PROVIDED RECORDS START

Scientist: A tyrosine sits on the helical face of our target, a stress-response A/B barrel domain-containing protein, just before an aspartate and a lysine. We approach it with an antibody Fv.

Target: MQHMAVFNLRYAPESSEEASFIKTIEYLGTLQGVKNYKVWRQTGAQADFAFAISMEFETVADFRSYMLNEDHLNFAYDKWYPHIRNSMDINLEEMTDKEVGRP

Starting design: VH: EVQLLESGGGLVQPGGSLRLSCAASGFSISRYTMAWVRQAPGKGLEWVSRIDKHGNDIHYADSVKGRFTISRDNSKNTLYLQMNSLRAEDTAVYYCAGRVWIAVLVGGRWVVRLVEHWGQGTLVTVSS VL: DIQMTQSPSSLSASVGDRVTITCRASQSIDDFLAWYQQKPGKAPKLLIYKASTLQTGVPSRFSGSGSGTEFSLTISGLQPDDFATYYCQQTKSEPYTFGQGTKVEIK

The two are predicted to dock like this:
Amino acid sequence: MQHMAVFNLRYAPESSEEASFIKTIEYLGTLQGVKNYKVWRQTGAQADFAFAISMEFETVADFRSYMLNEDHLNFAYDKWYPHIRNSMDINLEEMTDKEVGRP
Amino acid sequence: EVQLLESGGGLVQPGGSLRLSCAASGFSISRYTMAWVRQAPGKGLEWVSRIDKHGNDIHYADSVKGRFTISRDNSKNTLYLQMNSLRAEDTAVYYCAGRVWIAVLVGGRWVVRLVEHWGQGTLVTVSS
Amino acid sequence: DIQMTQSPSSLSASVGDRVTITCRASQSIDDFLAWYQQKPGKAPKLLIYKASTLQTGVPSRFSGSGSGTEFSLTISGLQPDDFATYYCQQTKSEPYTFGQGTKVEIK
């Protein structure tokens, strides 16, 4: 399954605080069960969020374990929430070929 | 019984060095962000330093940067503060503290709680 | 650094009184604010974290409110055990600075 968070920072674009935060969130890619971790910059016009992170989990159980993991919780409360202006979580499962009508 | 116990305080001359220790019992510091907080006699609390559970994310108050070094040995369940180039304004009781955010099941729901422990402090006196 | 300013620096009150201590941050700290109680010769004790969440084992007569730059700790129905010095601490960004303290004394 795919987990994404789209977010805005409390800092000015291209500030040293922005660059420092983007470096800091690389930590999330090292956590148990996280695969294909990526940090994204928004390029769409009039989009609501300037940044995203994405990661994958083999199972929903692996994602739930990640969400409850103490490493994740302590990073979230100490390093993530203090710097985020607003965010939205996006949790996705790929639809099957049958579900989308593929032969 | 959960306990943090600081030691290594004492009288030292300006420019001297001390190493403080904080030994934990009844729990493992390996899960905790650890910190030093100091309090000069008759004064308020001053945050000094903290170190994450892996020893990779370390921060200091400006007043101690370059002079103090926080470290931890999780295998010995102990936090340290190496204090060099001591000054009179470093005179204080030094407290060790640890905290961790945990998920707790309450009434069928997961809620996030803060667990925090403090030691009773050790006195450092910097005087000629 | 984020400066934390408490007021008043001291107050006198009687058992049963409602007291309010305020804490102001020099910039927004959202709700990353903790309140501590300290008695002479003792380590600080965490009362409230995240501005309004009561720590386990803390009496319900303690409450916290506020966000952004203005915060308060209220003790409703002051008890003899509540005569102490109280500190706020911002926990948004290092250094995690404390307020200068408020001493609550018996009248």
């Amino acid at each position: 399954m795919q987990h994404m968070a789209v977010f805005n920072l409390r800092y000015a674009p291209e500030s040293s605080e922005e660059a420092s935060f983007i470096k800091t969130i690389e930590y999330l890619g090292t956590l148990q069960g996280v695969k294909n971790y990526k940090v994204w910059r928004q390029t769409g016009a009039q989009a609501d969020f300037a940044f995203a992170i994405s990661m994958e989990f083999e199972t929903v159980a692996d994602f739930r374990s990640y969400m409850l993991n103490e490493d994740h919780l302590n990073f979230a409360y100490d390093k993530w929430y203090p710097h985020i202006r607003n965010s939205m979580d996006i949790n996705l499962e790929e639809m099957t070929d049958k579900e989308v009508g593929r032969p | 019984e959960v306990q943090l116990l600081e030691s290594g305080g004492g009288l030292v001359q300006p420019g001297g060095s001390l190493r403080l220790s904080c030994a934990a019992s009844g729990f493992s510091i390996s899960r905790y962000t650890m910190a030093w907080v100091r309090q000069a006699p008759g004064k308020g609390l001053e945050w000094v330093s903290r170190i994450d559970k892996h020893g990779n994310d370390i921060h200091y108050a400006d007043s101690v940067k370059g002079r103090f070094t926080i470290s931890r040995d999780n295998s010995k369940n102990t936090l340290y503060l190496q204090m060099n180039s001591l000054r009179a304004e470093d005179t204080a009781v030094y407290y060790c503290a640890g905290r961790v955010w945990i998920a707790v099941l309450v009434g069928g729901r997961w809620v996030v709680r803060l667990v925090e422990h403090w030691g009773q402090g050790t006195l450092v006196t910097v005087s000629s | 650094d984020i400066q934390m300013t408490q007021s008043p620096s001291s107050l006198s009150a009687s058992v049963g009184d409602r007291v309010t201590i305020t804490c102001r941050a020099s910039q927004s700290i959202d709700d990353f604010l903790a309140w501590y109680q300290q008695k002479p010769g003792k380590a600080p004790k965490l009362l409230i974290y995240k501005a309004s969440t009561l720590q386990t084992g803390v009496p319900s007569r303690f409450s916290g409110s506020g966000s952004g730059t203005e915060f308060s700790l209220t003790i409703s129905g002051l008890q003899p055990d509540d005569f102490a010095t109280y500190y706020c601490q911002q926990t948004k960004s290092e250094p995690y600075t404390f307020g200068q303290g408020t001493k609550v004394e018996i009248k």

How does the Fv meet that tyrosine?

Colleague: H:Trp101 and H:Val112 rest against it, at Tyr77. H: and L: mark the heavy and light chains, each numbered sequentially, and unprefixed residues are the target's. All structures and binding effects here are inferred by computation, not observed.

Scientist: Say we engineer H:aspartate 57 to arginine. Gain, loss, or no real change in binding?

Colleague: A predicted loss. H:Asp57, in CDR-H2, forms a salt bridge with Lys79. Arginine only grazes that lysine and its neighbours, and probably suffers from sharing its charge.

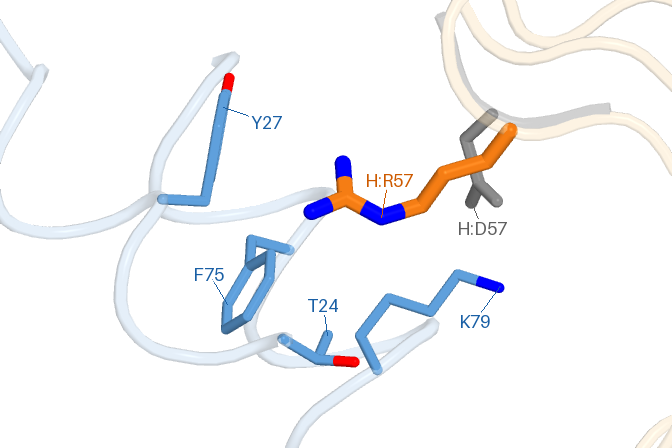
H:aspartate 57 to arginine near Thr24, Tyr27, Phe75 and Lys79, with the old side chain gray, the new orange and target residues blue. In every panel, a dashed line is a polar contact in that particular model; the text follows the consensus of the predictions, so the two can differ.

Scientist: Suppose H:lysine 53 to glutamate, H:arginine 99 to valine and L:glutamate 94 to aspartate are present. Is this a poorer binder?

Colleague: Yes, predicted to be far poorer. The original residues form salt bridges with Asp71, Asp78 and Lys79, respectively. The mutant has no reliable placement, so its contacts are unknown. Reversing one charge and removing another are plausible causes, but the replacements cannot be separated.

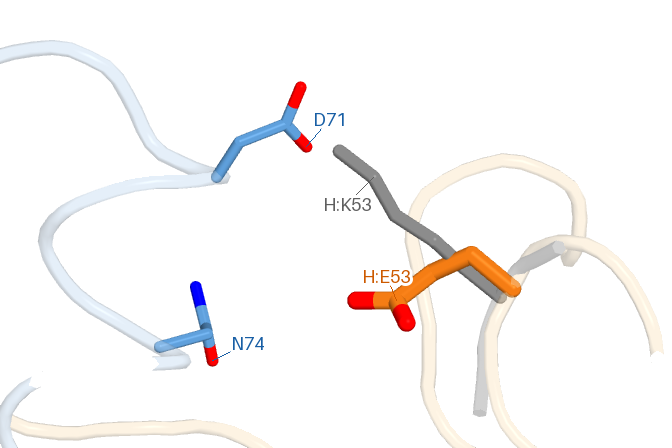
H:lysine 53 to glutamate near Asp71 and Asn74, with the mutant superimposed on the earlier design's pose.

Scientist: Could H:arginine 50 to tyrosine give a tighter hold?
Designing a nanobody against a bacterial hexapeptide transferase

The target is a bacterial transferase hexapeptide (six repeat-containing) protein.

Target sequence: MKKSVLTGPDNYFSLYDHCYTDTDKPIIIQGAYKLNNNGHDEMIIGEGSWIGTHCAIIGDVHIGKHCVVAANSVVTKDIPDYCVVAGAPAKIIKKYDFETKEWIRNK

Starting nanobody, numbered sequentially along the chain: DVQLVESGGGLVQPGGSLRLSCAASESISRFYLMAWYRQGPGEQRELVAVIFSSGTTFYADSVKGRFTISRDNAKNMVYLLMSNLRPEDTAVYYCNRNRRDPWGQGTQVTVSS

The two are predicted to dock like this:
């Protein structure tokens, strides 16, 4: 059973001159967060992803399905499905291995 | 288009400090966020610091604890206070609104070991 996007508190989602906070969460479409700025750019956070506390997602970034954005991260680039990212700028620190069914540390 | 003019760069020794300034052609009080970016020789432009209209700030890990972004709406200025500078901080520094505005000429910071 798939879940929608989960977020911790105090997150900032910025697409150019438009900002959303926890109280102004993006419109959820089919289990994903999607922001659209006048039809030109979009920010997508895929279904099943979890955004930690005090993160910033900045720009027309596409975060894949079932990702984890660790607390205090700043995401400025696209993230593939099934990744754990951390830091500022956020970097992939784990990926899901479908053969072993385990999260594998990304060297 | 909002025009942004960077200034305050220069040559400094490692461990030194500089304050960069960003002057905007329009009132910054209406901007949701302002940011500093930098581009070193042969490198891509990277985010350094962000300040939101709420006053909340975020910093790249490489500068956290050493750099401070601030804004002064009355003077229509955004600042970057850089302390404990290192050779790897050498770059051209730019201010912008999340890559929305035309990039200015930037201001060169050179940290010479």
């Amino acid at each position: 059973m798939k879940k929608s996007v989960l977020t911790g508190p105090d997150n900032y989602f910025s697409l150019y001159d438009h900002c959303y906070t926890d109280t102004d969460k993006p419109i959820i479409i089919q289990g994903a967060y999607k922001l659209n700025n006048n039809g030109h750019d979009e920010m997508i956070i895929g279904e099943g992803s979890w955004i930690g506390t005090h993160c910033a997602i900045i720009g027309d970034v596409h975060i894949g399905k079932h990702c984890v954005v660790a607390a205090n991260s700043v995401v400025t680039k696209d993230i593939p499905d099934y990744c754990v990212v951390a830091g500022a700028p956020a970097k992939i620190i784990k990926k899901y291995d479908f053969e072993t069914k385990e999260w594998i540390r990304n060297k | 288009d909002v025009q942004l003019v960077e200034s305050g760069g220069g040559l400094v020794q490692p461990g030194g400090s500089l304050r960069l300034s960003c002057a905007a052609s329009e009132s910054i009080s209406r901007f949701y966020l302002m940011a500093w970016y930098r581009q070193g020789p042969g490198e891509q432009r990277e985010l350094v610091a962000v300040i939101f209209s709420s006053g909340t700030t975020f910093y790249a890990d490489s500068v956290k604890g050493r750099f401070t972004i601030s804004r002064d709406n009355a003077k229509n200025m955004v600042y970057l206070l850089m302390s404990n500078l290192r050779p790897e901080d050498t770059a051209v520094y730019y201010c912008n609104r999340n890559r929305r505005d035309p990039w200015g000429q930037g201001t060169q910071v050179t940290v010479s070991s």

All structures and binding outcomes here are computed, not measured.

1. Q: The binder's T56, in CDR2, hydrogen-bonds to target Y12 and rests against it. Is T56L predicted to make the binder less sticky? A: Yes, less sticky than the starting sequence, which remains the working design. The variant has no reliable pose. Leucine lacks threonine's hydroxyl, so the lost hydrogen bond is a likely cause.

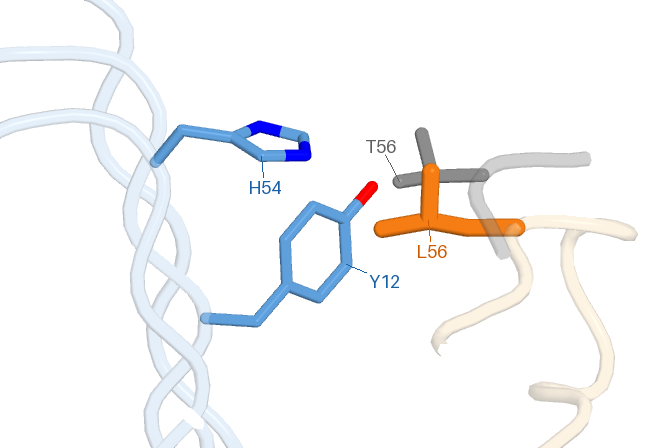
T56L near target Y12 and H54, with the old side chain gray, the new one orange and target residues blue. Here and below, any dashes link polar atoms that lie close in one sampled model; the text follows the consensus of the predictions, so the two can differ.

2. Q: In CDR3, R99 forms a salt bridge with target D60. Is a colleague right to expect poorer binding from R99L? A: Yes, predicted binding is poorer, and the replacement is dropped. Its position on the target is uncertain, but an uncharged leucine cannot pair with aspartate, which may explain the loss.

PROVIDED RECORDS END

> AIM OF THE TASK
Where in the records does the string "follows" appear? Copy every line that has it.

> RESPONSE TO THE TASK
H:aspartate 57 to arginine near Thr24, Tyr27, Phe75 and Lys79, with the old side chain gray, the new orange and target residues blue. In every panel, a dashed line is a polar contact in that particular model; the text follows the consensus of the predictions, so the two can differ.
T56L near target Y12 and H54, with the old side chain gray, the new one orange and target residues blue. Here and below, any dashes link polar atoms that lie close in one sampled model; the text follows the consensus of the predictions, so the two can differ.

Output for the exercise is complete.